Philadelphia, Fed President Charles Plosser said the central bank should dial back its asset buying starting next month, given the improving economic backdrop. "Things are better enough for the Fed to slow the pace of purchasing if we are really serious about the fact that (the purchase program) is scalable," he said.

 

In a speech late on Wednesday, Richmond Fed President Jeffrey Lacker offered much the same message. "When you look at housing market conditions, I think you could make the case that we should be getting out of mortgage-backed securities," Lacker told reporters after a speech.

 

Amid the barrage of hawkishness, the Boston Fed's dovish president, Eric Rosengren, welcomed the brighter signals from housing, but said the central bank's aggressive monetary support remains appropriate.

 

Fed Board Governor Sarah Bloom Raskin was more non-committal, saying it was premature to judge the impact of the Fed's latest actions to spur growth.

 

"The U.S. economy has continued to recover from the effects of the financial crisis and deep recession, though at a pace that has been disappointingly slow," she said. "The recovery does appear to have picked up steam in some sectors, most notably in housing ... However; federal fiscal policy remains an important source of restraint.
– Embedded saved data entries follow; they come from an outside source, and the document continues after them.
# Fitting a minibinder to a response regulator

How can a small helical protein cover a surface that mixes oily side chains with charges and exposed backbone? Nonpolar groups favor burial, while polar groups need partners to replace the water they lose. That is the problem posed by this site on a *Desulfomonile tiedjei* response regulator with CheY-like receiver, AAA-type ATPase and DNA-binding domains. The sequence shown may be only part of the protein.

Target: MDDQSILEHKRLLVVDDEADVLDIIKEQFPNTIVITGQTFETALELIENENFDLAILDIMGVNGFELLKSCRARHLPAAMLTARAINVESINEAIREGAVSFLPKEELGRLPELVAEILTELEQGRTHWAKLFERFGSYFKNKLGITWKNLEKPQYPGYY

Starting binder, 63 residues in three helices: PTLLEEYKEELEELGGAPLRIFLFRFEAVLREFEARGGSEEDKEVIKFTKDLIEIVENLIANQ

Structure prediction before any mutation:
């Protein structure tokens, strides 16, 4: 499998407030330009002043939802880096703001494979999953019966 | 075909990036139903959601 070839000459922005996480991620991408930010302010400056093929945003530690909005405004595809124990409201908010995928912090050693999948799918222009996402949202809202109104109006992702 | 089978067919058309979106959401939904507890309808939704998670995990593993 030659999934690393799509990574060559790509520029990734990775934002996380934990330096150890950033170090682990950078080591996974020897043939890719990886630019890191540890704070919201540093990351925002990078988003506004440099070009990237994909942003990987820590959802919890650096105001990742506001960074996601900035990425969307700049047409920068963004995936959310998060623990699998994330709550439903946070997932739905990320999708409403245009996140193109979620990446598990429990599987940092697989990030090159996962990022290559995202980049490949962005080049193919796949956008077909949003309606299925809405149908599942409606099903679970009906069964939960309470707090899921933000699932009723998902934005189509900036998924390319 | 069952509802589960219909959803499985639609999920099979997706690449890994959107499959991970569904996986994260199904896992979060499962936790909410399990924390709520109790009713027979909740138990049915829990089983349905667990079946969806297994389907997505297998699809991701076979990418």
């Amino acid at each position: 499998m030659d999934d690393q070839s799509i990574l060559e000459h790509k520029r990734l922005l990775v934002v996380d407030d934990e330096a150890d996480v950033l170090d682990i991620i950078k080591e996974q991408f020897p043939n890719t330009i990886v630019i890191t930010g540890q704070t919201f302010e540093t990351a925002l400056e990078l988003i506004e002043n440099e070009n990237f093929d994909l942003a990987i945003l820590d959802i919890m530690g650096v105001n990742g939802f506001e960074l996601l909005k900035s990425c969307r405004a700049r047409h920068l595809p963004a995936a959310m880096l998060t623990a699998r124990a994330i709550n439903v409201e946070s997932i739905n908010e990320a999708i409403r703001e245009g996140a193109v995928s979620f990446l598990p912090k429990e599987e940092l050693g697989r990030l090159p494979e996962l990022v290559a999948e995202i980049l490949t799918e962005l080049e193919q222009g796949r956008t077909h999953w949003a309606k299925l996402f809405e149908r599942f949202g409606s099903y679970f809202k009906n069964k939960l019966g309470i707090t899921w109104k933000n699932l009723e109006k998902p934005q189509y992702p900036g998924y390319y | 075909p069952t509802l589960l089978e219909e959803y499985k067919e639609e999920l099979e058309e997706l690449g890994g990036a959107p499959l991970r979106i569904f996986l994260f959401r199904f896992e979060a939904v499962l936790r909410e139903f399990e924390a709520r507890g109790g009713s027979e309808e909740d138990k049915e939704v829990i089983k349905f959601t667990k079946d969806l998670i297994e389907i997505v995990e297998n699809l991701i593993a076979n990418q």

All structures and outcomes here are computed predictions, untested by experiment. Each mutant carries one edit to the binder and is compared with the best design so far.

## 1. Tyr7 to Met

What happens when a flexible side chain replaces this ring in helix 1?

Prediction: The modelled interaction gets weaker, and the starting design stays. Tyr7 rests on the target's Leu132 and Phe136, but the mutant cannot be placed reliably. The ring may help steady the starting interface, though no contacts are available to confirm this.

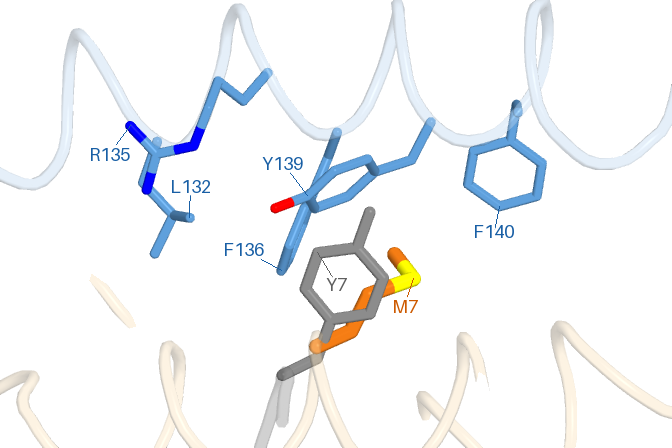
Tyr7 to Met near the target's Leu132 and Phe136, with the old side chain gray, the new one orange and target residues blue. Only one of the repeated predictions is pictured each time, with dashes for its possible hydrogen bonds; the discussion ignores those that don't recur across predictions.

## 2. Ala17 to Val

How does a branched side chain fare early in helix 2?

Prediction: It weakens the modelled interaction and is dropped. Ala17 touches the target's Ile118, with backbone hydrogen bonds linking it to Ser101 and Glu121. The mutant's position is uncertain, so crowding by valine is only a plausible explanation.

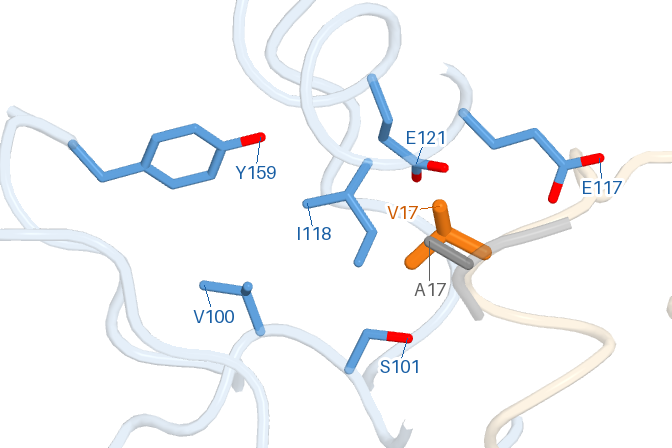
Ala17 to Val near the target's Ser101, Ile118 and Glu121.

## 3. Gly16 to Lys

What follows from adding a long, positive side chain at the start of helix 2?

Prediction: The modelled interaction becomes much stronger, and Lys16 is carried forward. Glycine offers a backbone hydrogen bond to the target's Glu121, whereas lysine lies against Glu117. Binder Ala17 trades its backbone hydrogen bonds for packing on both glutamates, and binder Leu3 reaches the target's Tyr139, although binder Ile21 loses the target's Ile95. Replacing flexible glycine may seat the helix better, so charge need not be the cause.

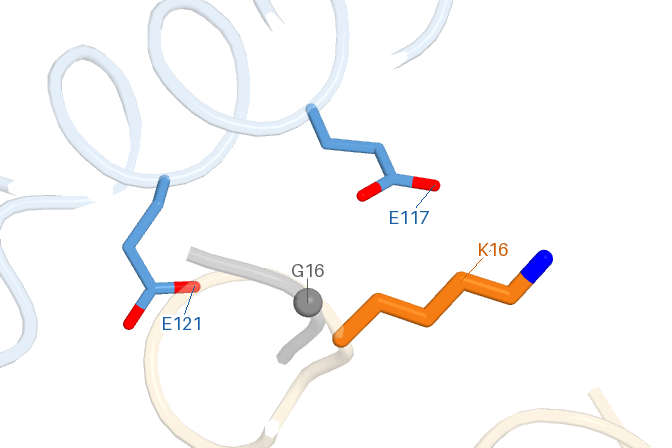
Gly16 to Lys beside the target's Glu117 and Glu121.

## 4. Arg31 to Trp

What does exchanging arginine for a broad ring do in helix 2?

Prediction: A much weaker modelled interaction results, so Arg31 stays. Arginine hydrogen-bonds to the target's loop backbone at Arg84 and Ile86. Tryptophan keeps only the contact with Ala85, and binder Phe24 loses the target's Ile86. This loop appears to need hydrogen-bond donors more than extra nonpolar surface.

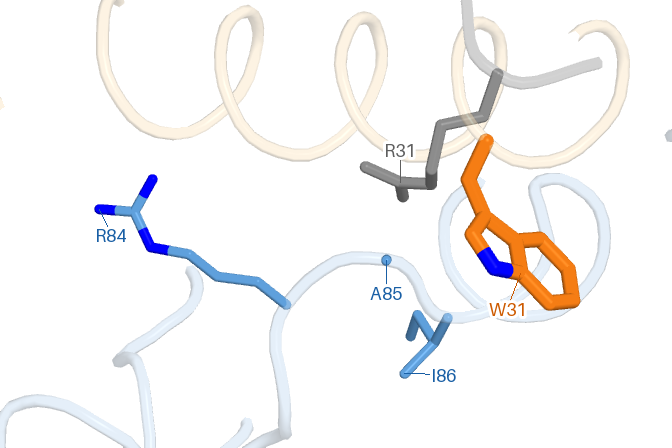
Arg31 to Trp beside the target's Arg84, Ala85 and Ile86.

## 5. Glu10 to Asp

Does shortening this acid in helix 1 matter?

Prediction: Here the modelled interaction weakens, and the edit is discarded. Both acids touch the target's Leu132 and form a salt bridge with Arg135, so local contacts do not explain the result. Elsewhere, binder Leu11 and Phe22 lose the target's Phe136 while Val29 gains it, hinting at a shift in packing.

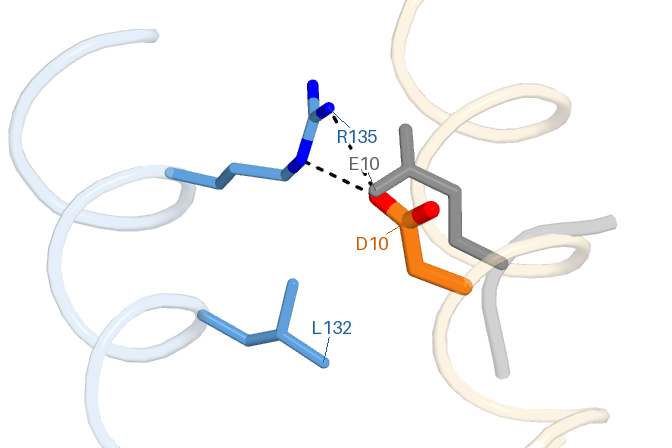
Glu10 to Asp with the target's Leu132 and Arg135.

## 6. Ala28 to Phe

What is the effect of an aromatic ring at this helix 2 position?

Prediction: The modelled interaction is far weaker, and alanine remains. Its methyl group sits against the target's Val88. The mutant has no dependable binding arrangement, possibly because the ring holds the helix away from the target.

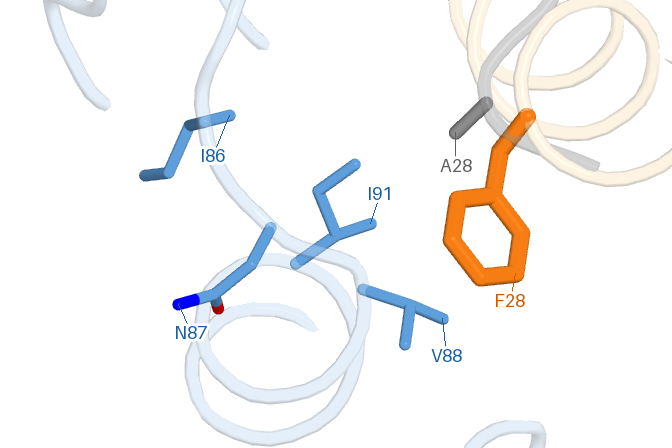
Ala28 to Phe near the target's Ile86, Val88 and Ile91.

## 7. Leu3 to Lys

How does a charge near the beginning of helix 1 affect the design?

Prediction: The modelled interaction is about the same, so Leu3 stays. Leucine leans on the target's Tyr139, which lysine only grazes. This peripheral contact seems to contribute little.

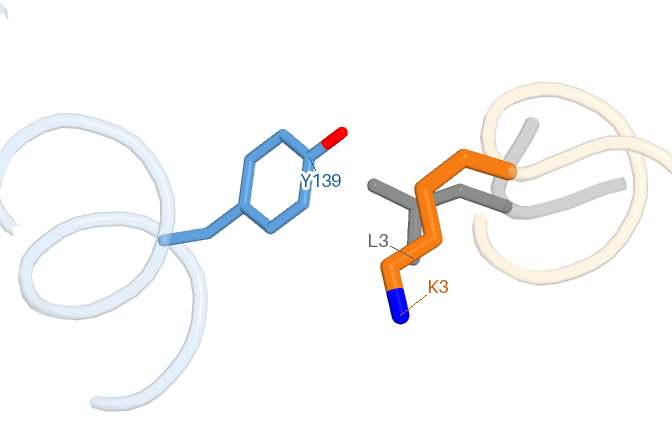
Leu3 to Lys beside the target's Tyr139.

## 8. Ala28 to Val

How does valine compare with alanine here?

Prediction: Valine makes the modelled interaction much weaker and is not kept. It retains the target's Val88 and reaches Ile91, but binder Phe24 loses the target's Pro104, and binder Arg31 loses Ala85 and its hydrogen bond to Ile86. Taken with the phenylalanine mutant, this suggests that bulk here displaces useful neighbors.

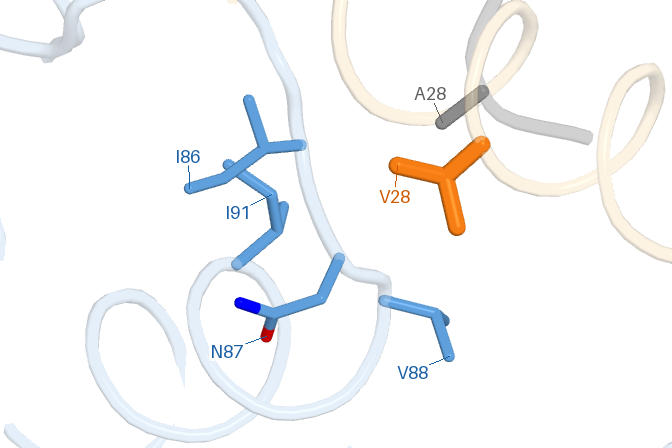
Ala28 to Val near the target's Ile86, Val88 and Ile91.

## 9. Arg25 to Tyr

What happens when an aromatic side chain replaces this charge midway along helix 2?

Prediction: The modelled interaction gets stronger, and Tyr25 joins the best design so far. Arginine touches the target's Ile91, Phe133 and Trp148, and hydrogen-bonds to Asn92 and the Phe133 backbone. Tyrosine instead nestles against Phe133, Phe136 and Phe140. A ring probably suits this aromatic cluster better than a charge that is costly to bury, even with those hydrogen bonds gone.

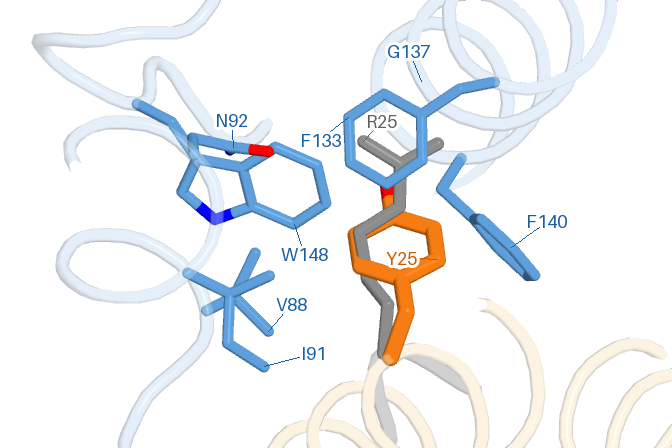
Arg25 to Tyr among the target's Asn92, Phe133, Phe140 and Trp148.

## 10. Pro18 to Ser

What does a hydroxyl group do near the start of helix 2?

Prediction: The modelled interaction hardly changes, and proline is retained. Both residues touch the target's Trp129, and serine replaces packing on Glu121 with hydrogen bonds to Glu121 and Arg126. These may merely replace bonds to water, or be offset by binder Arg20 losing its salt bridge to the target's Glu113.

She said."

 

Meanwhile, John Williams of the San Francisco Fed said the central bank could begin easing up this summer and end its bond buys late this year. But he signaled he would prefer to begin with Treasuries, not mortgage-backed bonds.

 

"It will take further gains to convince me that the 'substantial improvement' test for ending our asset purchases has been met," Williams said at a luncheon sponsored by the Portland Business Journal.

 

Williams omitted, for the first time in months, his view that Fed asset purchases will probably be needed well into the second half of the year; a move that reflects his growing confidence in his forecast for continued improvement in the labor market.

 

Williams believes the Fed's housing-bond purchases have a bigger bang for the buck than Treasury purchases, signaling his support for more mortgage-backed bond purchases, even if the Fed decides to trim the overall program.

 

Lacker and Fisher suggested the recent decline in inflation, which is now running at around half the Fed's 2 percent target, is benign and likely transitory.

 

Inflation hawks at the Fed worry the sharp expansion in bank reserves could lead to future inflation, even if there are no signs at all of any imminent price pressures. U.S. consumer prices dropped 0.4 percent on falling gasoline prices, the biggest drop since late 2008 during the disruptive aftermath of the Lehman Brothers collapse.